Так свой диалог «Пир» с участием Сократа Платон развертывает и на уровне философии, и на уровне балагана. Но если Сократ от маски балаганного шута не был свободным, то что уже говорить о рядовых, сливающихся с шутами софистах229. В конце концов, в текстах античных философов улавливается форма народной драмы230.
Видимо, в русской литературе тоже можно выявить синтез театра, философии, науки и литературы, что отмечалось. Например, С. Франк утверждает, что глубочайшие и наиболее значительные идеи в России высказываются не в систематических научных трудах, а в литературе. Хотя русским философам не противопоказано облекать философскую рефлексию в систематическую, понятийно-логическую, строго продуманную форму, как это делает западный философ, тем не менее, от отечественной ментальности русский мыслитель абстрагироваться не может. Последняя проявляется в том, что здесь имеет место особое отношение к логике как внешней стороне истины. С точки зрения русского мыслителя, ни содержание чувственного восприятия, ни содержание рационального мышления сущности бытия не выражает. Акцент на этих особенностях западным мыслителем выражает индивидуалистический смысл философской рефлексии. В «соборной» русской культуре такой смысл вообще отсутствует. Здесь чтобы приобщиться к истине, нет необходимости прежде что-то познать. Истина не в том, чтобы познать, а в том, чтобы быть. Постижение бытия осуществляется с помощью не познания и мышления, а слияния с этим бытием. Это превосходство факта бытия над логической операцией можно обозначить как онтологическая черта русской ментальности231.
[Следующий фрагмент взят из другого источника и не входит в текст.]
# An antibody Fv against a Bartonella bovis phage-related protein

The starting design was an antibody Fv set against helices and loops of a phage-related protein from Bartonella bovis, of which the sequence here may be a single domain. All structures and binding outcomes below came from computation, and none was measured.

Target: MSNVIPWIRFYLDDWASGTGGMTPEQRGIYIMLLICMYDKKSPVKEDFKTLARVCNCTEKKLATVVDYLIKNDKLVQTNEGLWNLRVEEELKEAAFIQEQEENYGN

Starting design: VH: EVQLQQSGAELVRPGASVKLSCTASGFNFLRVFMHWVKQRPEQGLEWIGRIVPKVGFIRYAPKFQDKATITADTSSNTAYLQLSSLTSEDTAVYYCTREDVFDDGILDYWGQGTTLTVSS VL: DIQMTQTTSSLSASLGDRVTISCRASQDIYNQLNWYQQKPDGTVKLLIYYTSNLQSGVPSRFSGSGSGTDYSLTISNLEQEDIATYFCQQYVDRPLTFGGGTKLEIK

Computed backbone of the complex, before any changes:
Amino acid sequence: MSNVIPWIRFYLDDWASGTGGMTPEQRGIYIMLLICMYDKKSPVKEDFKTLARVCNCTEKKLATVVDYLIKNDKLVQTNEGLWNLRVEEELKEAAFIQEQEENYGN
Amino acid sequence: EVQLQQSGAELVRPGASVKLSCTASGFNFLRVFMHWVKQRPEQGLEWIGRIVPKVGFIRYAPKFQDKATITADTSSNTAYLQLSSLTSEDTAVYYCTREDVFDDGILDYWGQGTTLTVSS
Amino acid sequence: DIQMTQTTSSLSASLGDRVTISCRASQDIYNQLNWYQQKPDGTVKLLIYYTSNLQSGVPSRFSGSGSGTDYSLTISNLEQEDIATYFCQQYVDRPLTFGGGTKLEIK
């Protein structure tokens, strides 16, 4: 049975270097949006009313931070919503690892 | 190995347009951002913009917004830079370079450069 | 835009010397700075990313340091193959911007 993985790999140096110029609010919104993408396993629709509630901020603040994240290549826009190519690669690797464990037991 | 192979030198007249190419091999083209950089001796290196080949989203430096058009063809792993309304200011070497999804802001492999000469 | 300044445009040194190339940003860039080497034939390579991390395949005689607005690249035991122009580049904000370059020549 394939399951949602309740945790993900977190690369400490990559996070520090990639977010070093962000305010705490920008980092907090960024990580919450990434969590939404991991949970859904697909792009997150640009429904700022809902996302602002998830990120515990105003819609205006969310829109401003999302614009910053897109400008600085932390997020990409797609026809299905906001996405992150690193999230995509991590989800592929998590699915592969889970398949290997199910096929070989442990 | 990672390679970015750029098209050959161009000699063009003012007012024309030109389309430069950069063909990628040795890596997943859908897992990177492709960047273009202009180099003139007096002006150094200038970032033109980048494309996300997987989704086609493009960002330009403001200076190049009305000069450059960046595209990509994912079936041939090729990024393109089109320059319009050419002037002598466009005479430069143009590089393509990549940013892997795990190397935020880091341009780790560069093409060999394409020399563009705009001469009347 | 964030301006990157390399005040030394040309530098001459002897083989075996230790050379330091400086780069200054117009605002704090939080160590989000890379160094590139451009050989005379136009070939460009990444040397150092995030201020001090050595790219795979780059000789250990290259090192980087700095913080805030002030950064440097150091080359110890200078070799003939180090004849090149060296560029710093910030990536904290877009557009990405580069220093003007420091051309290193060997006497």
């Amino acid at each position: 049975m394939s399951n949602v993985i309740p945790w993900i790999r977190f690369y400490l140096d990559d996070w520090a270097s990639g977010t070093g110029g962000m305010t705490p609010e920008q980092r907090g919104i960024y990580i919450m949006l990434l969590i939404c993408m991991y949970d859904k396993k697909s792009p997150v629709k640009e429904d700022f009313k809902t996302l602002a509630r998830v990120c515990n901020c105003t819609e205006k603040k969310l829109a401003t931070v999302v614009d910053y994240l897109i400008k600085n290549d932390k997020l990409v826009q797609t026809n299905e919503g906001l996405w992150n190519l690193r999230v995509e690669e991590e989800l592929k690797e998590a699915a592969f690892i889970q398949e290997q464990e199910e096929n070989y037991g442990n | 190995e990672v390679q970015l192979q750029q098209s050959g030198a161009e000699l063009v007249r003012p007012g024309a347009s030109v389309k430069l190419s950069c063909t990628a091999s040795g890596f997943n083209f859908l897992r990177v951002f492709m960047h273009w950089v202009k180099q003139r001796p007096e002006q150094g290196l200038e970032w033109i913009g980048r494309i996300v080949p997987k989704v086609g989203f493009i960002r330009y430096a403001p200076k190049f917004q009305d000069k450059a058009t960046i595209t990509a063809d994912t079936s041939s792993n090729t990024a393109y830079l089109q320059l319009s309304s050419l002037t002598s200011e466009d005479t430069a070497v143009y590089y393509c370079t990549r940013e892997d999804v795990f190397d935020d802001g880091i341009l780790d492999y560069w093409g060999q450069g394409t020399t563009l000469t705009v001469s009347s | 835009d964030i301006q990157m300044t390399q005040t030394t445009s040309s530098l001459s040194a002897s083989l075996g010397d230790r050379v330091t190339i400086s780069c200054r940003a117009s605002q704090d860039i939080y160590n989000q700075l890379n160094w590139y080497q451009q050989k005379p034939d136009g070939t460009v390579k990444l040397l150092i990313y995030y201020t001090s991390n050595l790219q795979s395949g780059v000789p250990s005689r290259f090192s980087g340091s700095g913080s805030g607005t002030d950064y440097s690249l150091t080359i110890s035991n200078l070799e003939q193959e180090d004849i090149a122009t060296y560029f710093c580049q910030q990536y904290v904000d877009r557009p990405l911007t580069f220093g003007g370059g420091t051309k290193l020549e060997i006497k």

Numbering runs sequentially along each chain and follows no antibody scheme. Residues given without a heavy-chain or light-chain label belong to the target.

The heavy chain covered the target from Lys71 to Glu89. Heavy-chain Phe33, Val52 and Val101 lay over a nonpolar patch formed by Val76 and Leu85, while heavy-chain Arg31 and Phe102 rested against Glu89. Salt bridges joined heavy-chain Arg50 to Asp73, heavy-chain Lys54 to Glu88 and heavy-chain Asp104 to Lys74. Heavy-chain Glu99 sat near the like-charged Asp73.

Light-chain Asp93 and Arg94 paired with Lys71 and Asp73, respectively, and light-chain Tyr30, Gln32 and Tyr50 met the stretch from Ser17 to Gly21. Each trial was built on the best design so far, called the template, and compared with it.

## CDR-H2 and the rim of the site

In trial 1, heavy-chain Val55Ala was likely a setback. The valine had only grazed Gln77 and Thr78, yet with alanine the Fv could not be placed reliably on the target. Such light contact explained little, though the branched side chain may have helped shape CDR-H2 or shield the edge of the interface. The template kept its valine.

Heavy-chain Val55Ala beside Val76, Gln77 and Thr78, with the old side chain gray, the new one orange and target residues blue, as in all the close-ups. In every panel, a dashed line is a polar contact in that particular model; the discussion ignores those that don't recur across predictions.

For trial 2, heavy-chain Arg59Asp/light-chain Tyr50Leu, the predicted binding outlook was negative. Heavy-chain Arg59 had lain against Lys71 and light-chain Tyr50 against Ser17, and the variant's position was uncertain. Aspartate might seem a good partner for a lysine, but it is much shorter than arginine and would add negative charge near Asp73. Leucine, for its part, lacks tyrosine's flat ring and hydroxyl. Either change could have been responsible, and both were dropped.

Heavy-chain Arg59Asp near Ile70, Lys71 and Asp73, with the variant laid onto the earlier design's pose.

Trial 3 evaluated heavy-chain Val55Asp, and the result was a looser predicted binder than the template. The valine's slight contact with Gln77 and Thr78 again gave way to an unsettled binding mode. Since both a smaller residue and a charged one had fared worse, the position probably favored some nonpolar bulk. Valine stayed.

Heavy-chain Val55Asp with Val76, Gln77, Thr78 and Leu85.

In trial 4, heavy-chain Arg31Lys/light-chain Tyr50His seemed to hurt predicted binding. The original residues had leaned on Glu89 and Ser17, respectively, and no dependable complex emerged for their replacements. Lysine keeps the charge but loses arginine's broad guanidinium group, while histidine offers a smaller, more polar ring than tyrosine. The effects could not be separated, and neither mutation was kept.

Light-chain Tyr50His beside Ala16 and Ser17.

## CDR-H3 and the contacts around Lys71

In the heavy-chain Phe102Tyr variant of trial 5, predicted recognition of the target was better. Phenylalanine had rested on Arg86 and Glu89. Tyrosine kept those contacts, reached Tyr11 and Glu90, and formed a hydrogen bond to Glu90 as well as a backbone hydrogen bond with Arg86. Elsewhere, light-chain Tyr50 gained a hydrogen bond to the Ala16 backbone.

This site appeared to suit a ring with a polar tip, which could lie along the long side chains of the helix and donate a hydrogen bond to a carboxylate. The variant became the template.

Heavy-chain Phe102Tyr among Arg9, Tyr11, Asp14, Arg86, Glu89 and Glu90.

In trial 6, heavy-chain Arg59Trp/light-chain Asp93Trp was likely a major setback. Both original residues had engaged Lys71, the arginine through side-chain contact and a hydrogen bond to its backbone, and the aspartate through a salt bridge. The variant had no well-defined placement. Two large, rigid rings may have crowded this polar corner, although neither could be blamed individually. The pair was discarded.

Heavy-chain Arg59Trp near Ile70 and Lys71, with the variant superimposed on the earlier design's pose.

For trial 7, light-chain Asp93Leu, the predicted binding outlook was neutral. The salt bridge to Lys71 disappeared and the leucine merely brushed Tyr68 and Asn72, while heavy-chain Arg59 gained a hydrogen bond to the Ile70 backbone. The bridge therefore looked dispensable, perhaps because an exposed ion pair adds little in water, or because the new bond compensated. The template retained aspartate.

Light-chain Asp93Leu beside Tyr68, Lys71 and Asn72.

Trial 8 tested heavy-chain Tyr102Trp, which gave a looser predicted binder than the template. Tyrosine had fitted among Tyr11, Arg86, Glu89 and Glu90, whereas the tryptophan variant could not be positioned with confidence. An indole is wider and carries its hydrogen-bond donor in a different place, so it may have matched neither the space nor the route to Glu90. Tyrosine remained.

Подобное отношение к философии и вообще познанию проистекает из особых отношений между познающим сознанием и первичным переживанием. Последнее связано с глубинными пластами бытия, исключающими индивидуальное чувство. Онтологическое постижение мира исключает не только индивидуальный разум, но индивида вообще. Вот почему в русской культуре индивидуальный разум не столько диктует миру свои законы, сколько соотносится с внеиндивидуальными процессами бытия. Поэтому с точки зрения ментальности этого рода построение логических систем познания является менее ценным, чем постижение бытия с помощью сопричастности воспроизводимых искусством онтологических закономерностей бытия, постижения жизни в художественных образах. Таким образом, между философией и искусством здесь возникает органический синтез, который П. Сорокин считал моделью возникающей в XX в. «интегральной» культуры.